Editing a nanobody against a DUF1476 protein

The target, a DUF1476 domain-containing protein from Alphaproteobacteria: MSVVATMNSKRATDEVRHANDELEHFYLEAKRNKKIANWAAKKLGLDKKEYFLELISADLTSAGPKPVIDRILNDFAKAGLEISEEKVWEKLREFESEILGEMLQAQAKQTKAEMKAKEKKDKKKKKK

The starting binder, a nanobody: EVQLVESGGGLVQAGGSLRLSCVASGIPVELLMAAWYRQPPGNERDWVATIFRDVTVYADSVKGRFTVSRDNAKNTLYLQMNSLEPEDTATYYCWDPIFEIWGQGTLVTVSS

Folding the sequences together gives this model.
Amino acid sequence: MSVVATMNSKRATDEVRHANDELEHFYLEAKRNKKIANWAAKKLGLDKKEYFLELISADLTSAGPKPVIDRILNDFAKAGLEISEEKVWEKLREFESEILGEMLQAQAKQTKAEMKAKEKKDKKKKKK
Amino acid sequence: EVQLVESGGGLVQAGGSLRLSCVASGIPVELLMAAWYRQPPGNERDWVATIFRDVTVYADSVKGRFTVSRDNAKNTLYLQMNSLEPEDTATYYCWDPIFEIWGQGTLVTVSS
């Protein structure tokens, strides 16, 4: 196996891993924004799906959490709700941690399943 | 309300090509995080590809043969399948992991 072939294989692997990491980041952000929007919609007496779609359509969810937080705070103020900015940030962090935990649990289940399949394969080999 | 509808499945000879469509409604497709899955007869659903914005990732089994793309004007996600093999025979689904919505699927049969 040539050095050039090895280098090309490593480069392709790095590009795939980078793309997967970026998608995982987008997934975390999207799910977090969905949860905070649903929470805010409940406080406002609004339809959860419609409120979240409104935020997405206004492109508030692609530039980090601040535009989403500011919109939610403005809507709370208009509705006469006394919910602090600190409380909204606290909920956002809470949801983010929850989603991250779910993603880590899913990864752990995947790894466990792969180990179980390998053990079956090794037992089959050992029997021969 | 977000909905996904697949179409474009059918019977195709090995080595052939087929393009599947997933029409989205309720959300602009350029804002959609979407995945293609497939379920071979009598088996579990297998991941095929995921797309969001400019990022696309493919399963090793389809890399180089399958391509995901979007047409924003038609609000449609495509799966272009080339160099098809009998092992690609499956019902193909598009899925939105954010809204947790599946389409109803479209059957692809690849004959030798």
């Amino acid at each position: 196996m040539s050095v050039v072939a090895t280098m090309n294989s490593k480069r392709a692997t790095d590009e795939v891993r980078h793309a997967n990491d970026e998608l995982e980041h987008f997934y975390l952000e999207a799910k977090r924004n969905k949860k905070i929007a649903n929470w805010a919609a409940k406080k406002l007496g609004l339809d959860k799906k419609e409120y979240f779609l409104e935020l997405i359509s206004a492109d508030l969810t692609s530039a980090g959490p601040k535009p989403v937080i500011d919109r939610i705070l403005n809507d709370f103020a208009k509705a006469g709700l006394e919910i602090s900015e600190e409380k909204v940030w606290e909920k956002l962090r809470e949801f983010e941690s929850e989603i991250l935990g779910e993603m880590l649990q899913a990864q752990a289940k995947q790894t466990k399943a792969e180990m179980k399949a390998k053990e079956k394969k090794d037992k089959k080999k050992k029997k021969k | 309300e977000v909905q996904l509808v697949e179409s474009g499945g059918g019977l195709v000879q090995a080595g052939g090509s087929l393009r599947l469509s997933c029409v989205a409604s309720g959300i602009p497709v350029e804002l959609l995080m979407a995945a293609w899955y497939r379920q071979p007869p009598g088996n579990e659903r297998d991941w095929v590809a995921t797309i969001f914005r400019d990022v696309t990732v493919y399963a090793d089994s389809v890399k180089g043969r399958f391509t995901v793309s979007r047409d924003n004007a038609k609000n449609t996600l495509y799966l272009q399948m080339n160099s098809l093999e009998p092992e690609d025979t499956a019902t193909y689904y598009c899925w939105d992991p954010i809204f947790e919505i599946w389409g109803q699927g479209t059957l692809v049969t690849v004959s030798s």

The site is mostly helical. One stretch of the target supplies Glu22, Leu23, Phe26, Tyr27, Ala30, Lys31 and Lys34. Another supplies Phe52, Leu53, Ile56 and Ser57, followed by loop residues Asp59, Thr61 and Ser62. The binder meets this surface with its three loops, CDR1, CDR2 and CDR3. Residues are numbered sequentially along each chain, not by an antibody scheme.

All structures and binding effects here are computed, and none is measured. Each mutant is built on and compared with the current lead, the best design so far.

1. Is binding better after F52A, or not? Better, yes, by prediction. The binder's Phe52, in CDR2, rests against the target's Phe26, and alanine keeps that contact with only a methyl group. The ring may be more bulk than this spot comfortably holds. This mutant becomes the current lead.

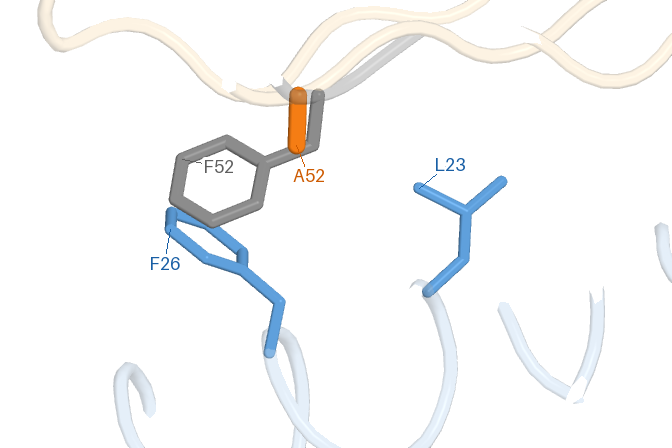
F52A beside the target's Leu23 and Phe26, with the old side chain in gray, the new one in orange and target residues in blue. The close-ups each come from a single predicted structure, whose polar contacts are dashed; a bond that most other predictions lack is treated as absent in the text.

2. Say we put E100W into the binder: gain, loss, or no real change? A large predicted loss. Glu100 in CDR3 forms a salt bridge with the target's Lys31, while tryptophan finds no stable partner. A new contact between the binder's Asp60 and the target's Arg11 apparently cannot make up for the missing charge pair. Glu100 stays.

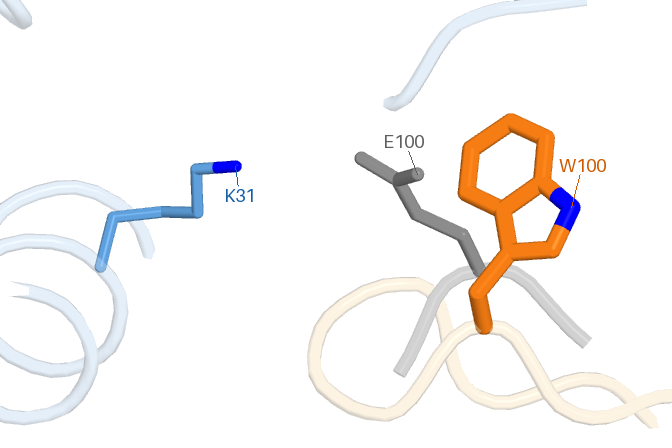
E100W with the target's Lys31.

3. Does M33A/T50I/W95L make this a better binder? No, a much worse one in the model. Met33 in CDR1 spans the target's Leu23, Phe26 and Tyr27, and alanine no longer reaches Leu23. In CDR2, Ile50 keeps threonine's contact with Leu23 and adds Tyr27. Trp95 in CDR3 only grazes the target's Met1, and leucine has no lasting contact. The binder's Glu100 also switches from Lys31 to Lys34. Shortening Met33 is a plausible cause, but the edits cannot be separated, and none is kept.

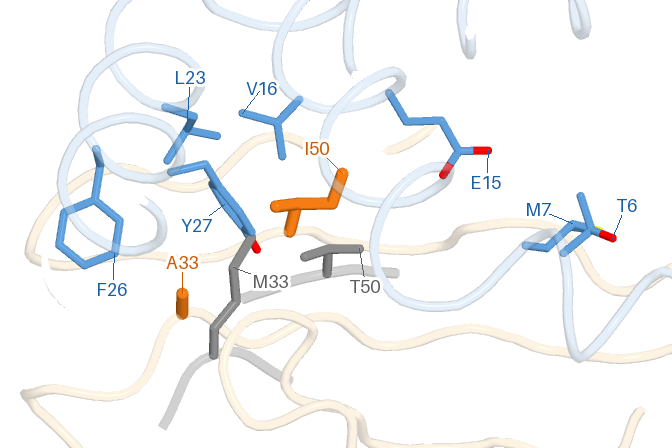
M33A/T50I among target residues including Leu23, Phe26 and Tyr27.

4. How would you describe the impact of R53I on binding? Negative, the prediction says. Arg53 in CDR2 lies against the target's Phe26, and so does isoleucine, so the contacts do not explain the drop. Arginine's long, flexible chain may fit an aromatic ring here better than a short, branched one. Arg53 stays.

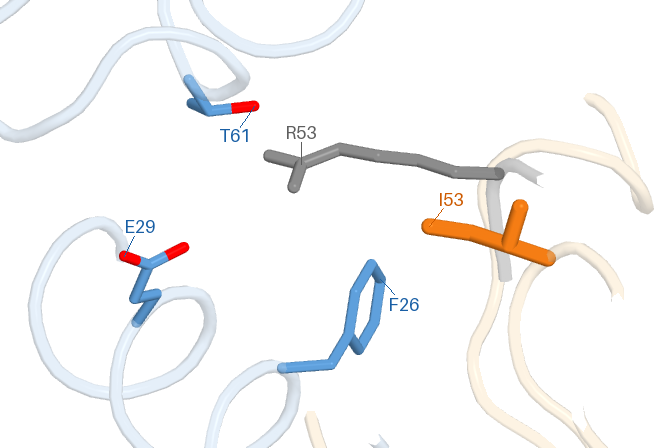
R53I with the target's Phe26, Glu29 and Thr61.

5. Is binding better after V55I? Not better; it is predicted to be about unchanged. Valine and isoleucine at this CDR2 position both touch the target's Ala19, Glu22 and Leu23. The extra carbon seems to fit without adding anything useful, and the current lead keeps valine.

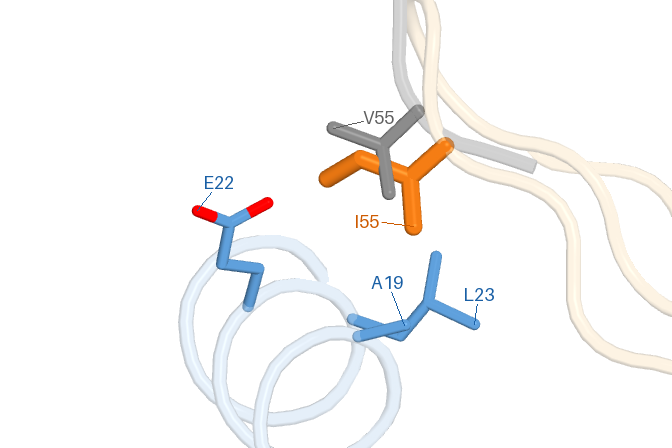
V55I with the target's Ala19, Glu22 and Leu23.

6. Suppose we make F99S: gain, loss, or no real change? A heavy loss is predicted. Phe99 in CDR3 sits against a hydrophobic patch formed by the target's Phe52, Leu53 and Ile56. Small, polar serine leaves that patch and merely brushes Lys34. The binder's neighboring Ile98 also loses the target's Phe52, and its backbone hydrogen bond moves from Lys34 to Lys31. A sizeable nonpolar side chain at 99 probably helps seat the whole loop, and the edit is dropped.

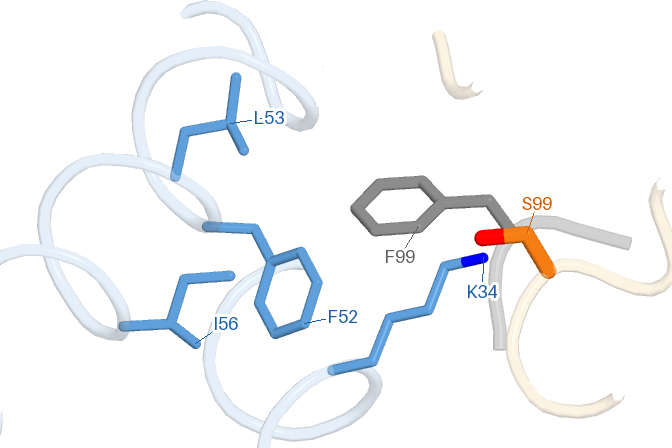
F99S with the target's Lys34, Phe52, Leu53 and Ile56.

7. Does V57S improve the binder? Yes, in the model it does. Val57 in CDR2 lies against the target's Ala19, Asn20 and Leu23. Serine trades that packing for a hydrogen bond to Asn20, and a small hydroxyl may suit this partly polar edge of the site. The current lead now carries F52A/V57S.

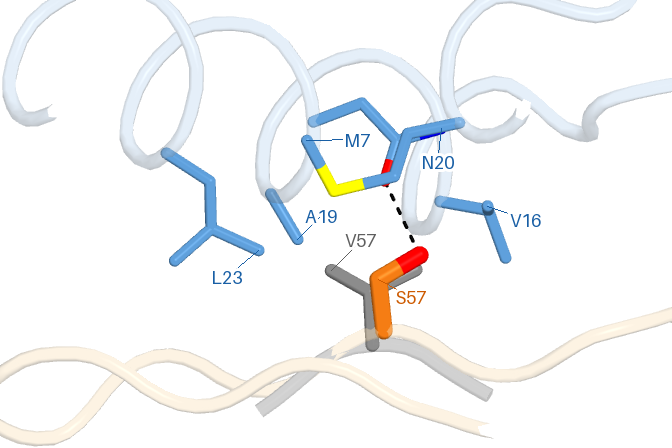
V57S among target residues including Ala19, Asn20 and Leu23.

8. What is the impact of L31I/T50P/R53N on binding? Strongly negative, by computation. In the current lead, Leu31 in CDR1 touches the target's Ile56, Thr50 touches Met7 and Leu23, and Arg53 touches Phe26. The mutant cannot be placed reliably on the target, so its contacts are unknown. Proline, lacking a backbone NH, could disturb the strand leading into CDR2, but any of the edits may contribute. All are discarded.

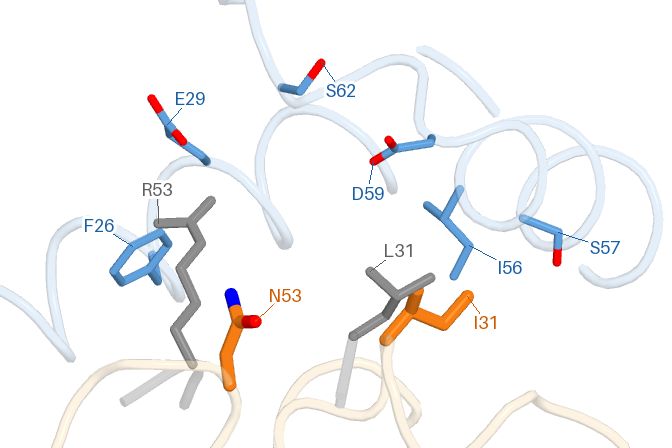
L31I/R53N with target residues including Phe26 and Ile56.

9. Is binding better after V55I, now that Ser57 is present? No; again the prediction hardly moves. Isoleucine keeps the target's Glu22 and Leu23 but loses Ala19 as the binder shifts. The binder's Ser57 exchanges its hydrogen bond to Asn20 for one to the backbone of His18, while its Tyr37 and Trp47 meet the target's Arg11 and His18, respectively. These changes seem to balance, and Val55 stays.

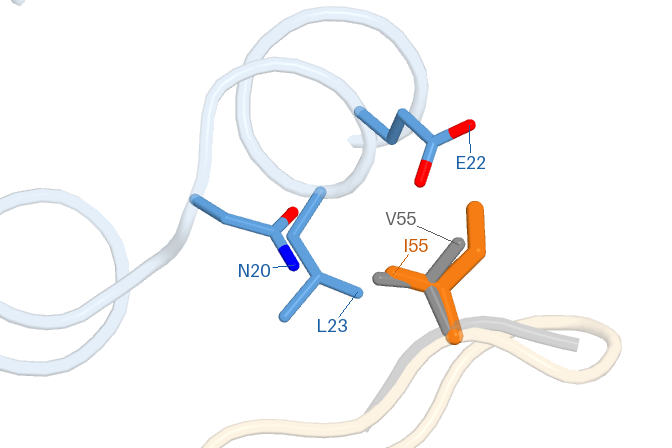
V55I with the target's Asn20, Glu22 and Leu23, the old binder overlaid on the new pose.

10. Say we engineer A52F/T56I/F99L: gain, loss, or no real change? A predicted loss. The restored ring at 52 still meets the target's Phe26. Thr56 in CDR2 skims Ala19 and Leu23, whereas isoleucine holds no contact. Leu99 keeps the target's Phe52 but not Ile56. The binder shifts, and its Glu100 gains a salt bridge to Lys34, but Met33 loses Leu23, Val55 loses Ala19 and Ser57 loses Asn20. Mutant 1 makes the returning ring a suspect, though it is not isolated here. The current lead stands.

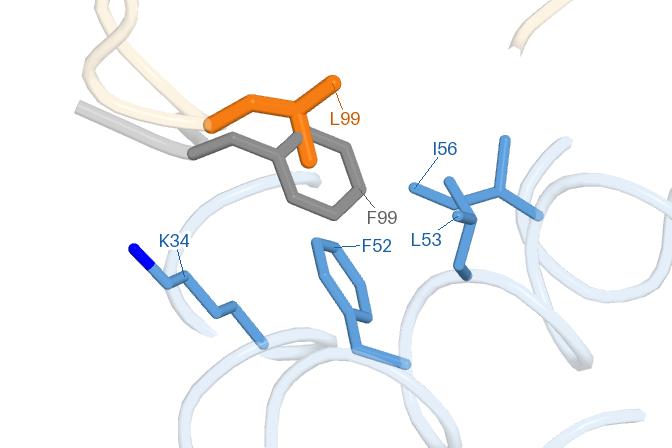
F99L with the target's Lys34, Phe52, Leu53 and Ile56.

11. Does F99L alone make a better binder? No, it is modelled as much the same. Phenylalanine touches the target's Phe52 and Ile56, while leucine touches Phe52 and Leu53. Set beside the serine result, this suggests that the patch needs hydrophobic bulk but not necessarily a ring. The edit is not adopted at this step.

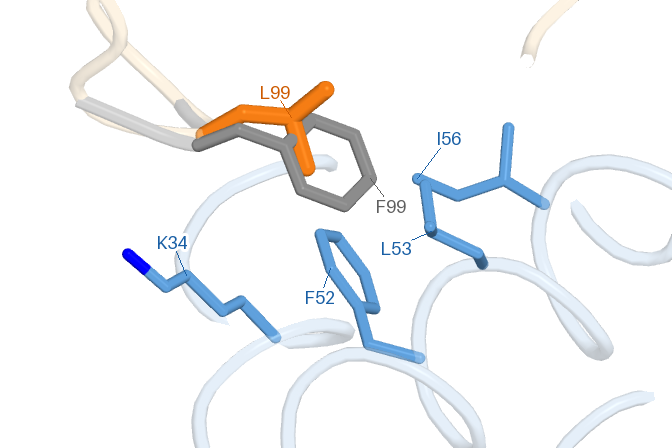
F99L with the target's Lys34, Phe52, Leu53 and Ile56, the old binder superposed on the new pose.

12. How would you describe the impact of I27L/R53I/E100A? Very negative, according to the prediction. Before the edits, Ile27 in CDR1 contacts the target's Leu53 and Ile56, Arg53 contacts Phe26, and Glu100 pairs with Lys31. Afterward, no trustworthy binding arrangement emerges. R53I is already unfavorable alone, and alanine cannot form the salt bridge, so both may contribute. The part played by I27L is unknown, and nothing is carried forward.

====================

■ Exercise prompt
Everything between and including the line above containing "M33A/T50I among target" and the line containing "F99S with the" should be reproduced exactly, with pictures excluded.

■ Answer to this problem
M33A/T50I among target residues including Leu23, Phe26 and Tyr27.

4. How would you describe the impact of R53I on binding? Negative, the prediction says. Arg53 in CDR2 lies against the target's Phe26, and so does isoleucine, so the contacts do not explain the drop. Arginine's long, flexible chain may fit an aromatic ring here better than a short, branched one. Arg53 stays.

R53I with the target's Phe26, Glu29 and Thr61.

5. Is binding better after V55I? Not better; it is predicted to be about unchanged. Valine and isoleucine at this CDR2 position both touch the target's Ala19, Glu22 and Leu23. The extra carbon seems to fit without adding anything useful, and the current lead keeps valine.

V55I with the target's Ala19, Glu22 and Leu23.

6. Suppose we make F99S: gain, loss, or no real change? A heavy loss is predicted. Phe99 in CDR3 sits against a hydrophobic patch formed by the target's Phe52, Leu53 and Ile56. Small, polar serine leaves that patch and merely brushes Lys34. The binder's neighboring Ile98 also loses the target's Phe52, and its backbone hydrogen bond moves from Lys34 to Lys31. A sizeable nonpolar side chain at 99 probably helps seat the whole loop, and the edit is dropped.

F99S with the target's Lys34, Phe52, Leu53 and Ile56.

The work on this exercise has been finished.